= Beginning of Section =
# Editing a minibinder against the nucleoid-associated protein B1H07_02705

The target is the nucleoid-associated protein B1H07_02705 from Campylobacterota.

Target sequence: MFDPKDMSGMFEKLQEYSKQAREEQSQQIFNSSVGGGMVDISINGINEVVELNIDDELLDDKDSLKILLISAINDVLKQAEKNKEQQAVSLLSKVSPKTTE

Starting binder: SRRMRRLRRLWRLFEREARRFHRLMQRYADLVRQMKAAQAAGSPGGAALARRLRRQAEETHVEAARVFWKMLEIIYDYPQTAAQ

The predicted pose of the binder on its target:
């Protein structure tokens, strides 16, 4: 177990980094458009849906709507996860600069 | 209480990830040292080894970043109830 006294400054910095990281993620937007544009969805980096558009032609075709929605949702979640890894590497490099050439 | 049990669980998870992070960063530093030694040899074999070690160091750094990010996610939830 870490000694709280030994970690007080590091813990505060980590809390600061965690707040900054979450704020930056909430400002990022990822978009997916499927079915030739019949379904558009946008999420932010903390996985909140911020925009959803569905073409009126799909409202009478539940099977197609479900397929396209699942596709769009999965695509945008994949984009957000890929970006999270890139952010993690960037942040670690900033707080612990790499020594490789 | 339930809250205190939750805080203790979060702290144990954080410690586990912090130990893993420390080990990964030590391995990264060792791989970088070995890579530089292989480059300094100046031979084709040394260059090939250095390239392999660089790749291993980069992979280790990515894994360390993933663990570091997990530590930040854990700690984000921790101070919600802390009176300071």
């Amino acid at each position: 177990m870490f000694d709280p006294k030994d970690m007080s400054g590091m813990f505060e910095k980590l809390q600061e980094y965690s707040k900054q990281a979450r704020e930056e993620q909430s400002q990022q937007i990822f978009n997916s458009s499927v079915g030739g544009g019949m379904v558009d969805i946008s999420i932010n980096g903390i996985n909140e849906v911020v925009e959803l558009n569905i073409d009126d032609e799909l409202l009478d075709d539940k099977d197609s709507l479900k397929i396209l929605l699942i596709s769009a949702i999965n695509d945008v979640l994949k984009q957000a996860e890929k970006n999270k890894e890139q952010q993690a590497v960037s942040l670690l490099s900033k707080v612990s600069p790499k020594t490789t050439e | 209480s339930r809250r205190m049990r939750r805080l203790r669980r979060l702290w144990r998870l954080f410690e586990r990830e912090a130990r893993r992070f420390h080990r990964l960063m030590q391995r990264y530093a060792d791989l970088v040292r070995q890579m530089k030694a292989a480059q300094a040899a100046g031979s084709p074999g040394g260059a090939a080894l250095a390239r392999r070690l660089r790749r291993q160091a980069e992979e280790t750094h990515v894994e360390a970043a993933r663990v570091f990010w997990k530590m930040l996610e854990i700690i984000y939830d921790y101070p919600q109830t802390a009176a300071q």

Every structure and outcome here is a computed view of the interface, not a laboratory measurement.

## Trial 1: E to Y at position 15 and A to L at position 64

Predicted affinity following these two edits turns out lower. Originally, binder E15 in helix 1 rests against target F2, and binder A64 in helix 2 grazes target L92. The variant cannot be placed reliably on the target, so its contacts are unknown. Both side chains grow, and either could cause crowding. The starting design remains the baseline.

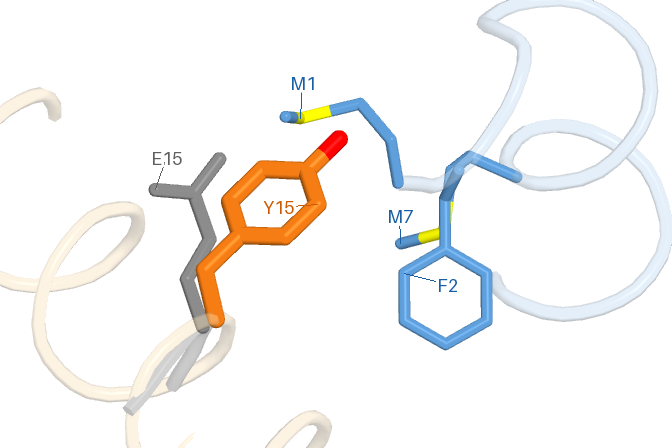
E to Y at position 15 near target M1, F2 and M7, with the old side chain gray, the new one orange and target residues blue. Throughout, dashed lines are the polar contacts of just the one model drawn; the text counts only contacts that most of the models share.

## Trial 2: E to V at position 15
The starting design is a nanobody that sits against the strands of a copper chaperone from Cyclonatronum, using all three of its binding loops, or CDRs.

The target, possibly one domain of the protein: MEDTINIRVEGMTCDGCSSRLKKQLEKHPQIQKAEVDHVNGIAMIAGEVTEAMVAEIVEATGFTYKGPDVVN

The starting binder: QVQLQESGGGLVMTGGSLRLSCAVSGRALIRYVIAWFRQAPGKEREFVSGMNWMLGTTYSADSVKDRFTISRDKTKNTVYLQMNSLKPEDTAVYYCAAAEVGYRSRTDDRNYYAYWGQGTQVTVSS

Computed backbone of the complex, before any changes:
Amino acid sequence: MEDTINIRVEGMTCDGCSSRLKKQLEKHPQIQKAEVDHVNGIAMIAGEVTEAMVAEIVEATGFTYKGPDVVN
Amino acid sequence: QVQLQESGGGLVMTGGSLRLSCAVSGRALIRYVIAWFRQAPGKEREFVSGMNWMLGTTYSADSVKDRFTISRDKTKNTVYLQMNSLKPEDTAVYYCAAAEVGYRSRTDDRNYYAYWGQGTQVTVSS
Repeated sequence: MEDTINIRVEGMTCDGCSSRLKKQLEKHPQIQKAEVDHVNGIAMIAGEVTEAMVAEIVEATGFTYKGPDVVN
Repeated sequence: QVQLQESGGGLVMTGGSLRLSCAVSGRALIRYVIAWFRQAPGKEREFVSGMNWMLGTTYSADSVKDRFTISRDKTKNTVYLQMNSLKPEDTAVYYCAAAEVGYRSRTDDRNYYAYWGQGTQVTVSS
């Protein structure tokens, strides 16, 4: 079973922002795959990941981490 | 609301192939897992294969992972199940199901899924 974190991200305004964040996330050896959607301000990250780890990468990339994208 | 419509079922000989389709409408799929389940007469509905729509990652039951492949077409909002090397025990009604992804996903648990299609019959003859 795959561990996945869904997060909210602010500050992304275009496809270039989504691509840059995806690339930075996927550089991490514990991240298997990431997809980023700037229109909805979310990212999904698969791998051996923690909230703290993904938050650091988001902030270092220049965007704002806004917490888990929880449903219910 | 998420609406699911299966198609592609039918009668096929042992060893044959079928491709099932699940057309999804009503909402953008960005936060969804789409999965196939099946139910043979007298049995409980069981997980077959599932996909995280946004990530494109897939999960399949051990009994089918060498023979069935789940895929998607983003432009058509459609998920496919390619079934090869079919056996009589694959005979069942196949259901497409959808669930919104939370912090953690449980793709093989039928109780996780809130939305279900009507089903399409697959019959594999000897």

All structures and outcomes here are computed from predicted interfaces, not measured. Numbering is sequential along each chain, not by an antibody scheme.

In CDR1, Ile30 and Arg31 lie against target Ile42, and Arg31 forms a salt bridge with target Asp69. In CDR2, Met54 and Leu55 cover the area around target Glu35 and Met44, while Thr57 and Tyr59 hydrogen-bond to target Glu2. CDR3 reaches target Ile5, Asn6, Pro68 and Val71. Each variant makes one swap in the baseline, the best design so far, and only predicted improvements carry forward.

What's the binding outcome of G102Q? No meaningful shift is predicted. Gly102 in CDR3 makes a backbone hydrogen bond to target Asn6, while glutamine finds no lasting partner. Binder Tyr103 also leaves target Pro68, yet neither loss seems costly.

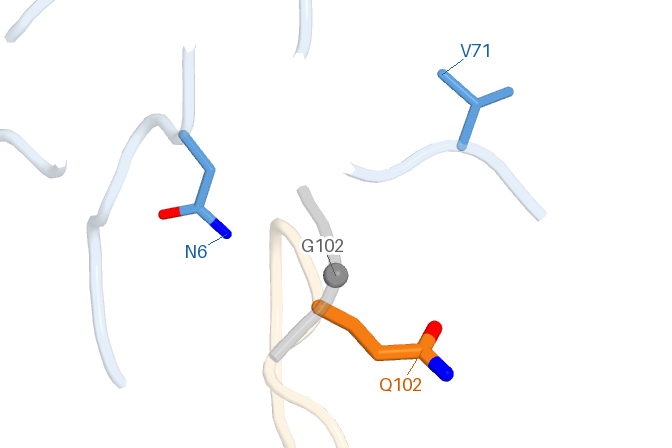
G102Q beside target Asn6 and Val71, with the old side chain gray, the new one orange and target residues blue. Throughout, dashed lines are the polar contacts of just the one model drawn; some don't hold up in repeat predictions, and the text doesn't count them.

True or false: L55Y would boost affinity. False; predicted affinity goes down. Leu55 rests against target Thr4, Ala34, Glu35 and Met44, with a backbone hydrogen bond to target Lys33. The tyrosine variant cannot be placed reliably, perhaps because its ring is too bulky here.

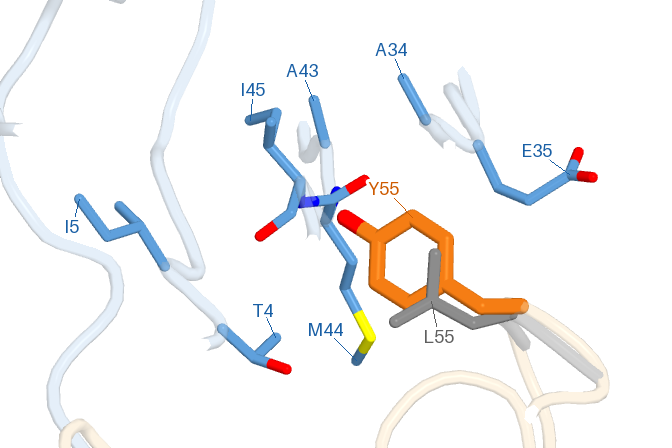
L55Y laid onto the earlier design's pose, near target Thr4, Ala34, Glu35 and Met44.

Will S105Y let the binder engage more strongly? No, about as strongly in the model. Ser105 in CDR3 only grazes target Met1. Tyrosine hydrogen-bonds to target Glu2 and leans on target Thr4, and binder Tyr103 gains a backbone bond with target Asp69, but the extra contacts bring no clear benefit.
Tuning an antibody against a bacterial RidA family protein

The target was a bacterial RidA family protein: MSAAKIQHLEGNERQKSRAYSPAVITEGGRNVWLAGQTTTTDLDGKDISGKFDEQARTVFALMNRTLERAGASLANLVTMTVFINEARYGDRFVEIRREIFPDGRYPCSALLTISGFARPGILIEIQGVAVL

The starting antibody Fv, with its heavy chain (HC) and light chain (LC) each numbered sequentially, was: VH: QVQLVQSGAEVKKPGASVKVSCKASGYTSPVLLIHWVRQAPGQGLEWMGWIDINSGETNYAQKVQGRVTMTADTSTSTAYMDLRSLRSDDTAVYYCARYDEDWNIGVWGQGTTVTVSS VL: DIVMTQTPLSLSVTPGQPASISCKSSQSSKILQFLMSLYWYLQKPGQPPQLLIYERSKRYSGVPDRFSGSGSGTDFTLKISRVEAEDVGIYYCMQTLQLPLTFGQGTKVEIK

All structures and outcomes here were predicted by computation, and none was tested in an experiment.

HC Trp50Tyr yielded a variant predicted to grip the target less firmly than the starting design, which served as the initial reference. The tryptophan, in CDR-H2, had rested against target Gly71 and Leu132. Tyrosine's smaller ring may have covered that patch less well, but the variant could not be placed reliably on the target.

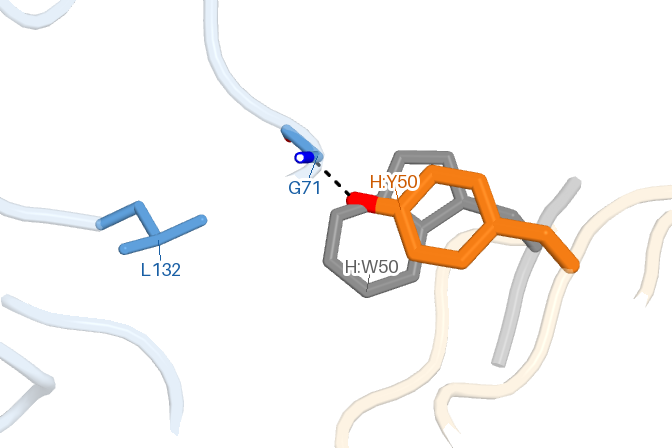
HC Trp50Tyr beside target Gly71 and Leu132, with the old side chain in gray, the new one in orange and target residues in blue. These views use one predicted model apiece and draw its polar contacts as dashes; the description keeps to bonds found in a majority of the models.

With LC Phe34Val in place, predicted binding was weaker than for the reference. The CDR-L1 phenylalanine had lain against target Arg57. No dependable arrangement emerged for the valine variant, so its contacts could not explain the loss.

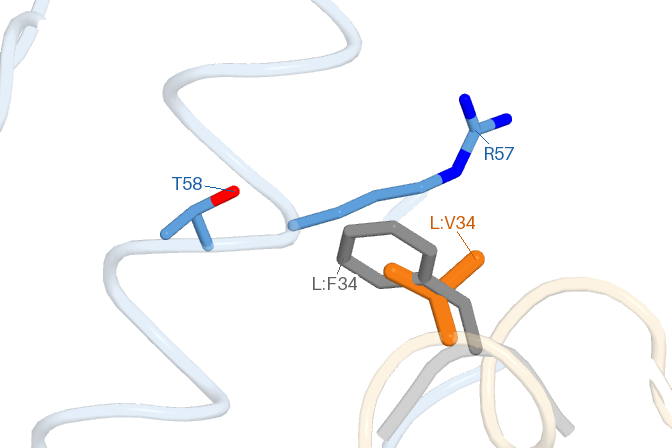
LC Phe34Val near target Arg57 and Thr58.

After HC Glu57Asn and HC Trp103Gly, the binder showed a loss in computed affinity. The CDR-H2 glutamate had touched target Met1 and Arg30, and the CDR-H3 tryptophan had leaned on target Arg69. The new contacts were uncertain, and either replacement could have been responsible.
= End of Section =
Task instructions: In the entries above, find lines with "here" and copy each.

Response to this exercise:
Every structure and outcome here is a computed view of the interface, not a laboratory measurement.
All structures and outcomes here are computed from predicted interfaces, not measured. Numbering is sequential along each chain, not by an antibody scheme.
True or false: L55Y would boost affinity. False; predicted affinity goes down. Leu55 rests against target Thr4, Ala34, Glu35 and Met44, with a backbone hydrogen bond to target Lys33. The tyrosine variant cannot be placed reliably, perhaps because its ring is too bulky here.
All structures and outcomes here were predicted by computation, and none was tested in an experiment.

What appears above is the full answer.